I meandered around the politics and politics-adjacent job market for a bit, but then finally found my way into tech. A previous job paid for web design and development classes, and I used that as a springboard to apply for a job at a political tech company. I had one very short Zoom interview, where I was not asked anything about my knowledge of front-end development. I was invited to see the office and was really “sold” on the position by the team of two I’d most directly be working with. We went up to the rooftop, and I’m pretty sure we talked about the restaurants we liked in the DC area.

When I started working there, I asked my boss how I would progress. What were the criteria for getting a promotion? What was I aiming at? We worked out a rubric about the number of clients and projects I would need to have on my plate to receive a promotion. And then, private equity bought the company and merged it with four others. The rules changed. Guidance was extremely thin. After about a year of internal investigative work to create a clearer and more transparent pay scale (which was great!), they announced tiers and what constituted mastery of them. It didn’t matter in the end, as I was laid off in the fourth round of a “strategic restructuring.” This was the closest I came to a real job, I think.
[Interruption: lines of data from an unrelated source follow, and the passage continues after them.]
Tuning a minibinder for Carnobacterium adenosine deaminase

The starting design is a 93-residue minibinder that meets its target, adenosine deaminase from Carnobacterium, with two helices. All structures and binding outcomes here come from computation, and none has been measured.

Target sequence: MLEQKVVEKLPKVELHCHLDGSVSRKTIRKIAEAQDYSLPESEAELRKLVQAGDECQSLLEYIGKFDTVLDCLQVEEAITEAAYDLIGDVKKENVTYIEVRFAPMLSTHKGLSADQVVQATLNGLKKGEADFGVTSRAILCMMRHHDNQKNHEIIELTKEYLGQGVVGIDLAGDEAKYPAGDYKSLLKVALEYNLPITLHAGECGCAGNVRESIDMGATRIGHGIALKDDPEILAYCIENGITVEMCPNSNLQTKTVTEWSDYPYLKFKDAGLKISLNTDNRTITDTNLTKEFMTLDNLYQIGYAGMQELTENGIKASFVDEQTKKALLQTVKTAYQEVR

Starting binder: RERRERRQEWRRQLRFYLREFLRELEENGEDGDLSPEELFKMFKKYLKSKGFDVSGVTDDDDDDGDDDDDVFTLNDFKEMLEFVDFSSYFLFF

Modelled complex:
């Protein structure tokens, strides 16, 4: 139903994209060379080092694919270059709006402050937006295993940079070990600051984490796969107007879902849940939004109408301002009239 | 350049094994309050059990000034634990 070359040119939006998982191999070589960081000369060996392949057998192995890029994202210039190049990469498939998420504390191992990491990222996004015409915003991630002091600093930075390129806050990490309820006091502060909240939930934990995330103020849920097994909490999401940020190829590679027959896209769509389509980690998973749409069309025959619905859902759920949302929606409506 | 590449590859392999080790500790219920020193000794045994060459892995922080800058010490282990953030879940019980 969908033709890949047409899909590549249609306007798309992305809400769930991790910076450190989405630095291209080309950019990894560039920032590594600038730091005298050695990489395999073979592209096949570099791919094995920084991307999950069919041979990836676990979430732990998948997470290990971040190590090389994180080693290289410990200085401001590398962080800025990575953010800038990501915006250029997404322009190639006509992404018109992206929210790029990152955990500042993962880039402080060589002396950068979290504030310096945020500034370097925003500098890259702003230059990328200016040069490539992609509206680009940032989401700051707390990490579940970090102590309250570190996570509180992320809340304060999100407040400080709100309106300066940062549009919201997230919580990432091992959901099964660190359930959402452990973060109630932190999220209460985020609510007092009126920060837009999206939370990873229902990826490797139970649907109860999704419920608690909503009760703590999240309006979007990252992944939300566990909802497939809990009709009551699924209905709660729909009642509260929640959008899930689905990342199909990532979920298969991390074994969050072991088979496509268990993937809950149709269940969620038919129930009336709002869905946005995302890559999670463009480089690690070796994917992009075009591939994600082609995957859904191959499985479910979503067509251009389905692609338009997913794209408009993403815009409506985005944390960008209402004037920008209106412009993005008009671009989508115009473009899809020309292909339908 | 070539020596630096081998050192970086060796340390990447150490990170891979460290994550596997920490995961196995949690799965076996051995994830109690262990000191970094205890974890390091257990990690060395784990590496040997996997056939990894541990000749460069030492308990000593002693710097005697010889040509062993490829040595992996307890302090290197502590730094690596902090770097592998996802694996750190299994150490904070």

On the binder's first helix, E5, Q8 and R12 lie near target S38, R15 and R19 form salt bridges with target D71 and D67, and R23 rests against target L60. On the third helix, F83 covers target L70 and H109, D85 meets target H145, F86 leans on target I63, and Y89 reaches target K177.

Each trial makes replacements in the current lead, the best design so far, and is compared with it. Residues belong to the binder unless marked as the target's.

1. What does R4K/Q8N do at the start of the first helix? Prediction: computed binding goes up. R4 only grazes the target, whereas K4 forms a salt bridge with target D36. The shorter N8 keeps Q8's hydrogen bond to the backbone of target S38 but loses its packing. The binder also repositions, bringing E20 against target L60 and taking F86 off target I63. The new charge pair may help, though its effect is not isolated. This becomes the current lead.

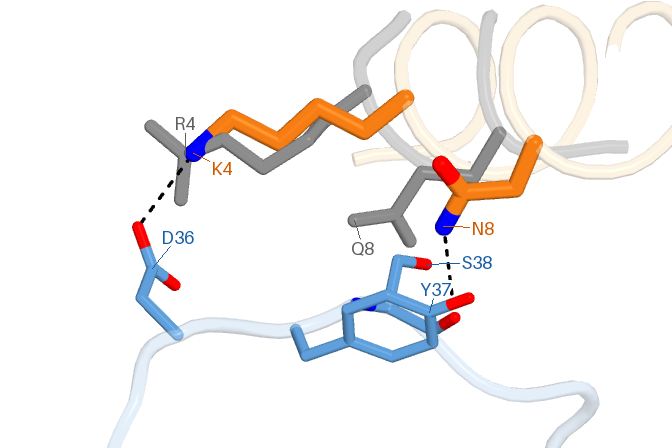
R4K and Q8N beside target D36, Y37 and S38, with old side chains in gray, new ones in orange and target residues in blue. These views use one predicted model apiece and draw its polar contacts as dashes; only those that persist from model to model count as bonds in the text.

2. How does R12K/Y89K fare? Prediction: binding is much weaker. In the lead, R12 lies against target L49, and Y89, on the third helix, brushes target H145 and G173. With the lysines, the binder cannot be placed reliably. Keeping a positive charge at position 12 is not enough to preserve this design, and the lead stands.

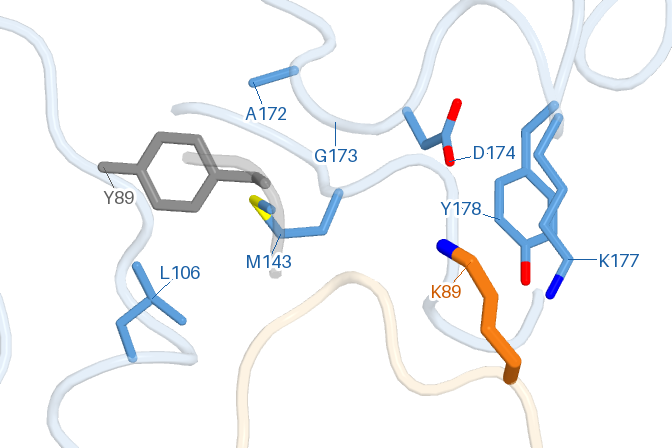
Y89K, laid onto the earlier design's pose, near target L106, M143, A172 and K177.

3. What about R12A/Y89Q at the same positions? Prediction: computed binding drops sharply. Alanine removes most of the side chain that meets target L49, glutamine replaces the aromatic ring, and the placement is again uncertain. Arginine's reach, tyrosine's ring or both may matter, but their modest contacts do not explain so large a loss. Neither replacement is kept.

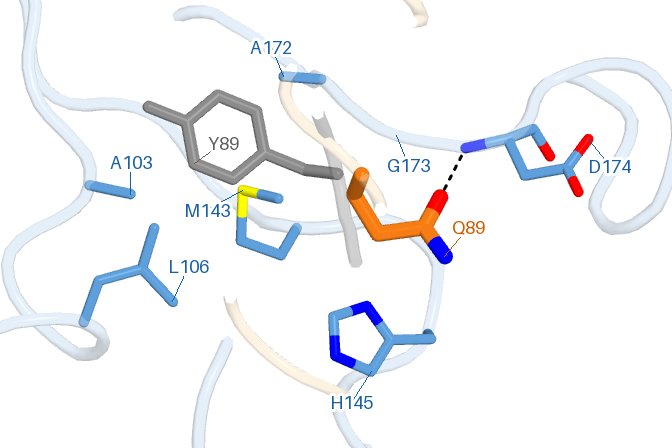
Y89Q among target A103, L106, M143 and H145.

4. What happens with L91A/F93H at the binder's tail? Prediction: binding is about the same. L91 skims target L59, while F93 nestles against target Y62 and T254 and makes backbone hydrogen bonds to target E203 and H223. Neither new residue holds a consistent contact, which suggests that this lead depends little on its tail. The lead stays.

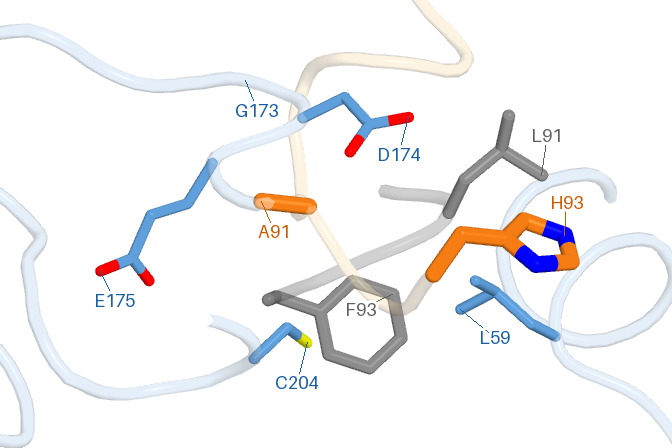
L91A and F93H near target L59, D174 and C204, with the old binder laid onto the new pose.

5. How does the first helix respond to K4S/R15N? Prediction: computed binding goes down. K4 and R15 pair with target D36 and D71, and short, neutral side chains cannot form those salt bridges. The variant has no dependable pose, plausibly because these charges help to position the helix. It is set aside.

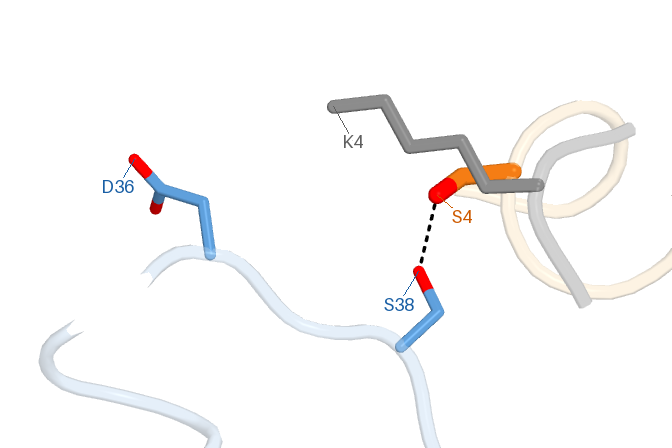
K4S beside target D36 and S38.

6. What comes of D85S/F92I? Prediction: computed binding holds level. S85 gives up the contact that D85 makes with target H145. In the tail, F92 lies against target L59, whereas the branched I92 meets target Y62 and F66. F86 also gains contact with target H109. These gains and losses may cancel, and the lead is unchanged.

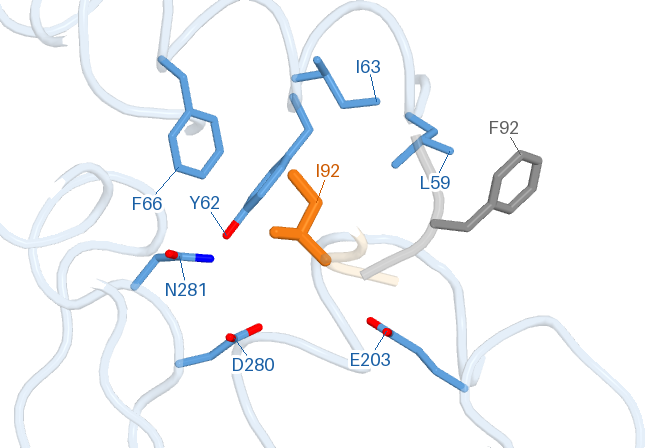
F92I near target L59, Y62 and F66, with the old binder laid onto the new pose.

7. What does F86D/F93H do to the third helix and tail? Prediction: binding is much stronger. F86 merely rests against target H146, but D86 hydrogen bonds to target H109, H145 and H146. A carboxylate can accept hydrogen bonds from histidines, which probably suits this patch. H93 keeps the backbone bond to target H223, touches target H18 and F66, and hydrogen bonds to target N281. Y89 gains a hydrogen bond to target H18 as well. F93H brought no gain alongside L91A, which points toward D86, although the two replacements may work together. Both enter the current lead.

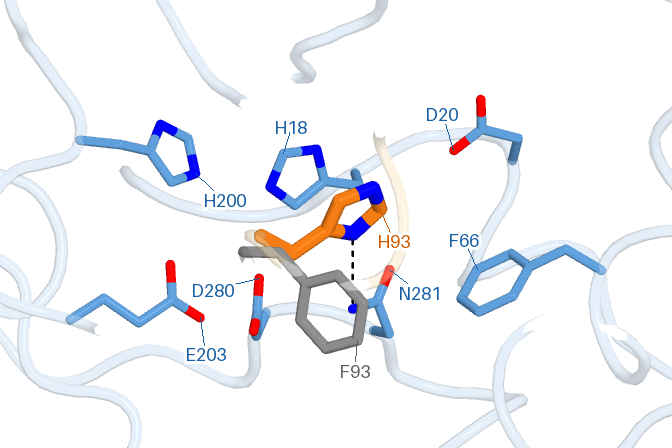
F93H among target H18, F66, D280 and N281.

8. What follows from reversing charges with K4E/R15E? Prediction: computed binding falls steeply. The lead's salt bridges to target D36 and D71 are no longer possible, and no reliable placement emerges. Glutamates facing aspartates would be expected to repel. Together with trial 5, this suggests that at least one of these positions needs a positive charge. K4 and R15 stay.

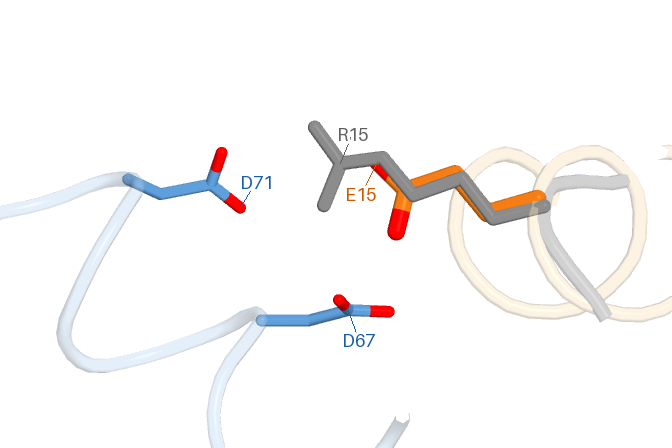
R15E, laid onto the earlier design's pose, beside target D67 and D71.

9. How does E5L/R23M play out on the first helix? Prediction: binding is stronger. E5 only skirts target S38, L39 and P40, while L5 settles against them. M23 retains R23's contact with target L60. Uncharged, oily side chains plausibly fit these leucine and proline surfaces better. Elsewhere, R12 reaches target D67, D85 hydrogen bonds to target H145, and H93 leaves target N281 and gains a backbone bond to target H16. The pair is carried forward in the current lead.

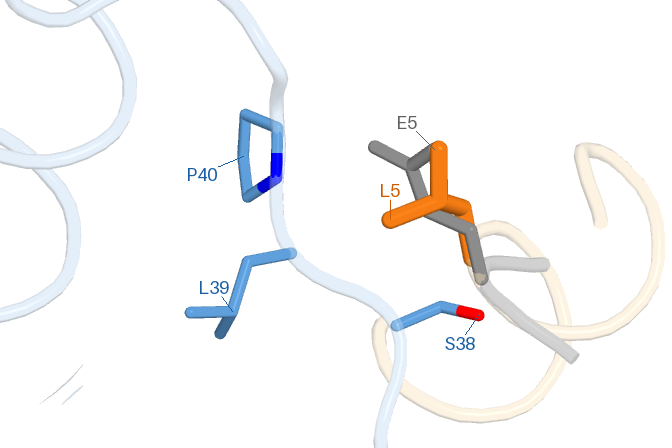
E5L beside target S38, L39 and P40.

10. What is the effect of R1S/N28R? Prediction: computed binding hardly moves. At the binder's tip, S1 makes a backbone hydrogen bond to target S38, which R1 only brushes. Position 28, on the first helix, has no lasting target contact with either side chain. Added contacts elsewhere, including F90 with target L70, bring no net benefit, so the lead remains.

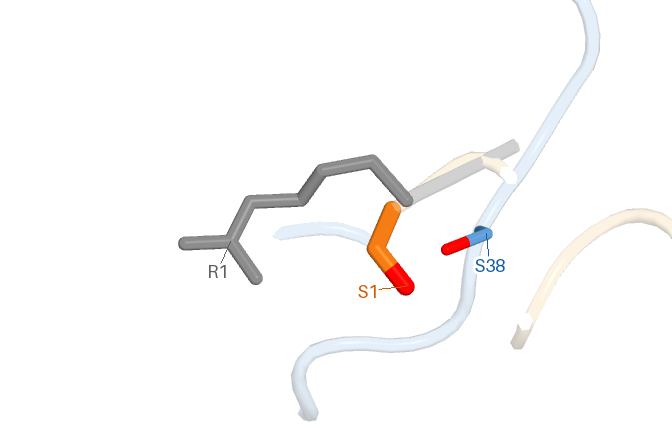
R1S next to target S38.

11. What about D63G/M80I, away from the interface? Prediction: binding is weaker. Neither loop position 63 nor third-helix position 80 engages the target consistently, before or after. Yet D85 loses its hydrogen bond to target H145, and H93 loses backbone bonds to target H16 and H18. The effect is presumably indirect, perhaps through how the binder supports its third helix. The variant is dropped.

I have been laid off for a year and three months now. I went to a college friend’s wedding back in Los Angeles in October of last year. My partner and I spent the week out there, staying at a friend’s house. We ate at Erewhon, Pine & Crane, and Bay Cities Deli. We walked around and sat on the benches in Echo Park Lake. We did some work out of the Santa Monica Proper Hotel. I showed him Stay on Main (previously the Cecil Hotel) because we are both fascinated with the Elisa Lam story, and true crime stories in general. We ate way too much at Grand Central Station. Finally, we went to LACMA one sunny afternoon, and I decided we needed tacos beforehand at Sonoratown. We sat down, and I was exhausted; we had been going and doing all week.

The Sonoratown spread

Looking around, I saw a lot of people on their lunch breaks, about to get back into construction trucks and drive home or drive back to their worksites. I saw kids in strollers with their nannies and moms. Maybe they were headed to the museum, like us, or maybe they were on their way to the bus to go across town. We saw some students with backpacks who might’ve been headed to class. A lot of people looked tired, working so they could make it to the next thing.

I’d been here before. Maybe not at Sonoratown specifically, but I’ve been tired, hungry, quietly observing the hum of other people’s lives, wondering if mine was heading anywhere I wanted to go. I used to think something should’ve clicked by now; I should’ve had more figured out, and I should have a career. But I don’t. I’m still looking. And in that process, I’m recognizing that meaning is most likely going to come from the inane and sometimes asinine details of everyday life. Maybe these are the events I should be striving toward instead.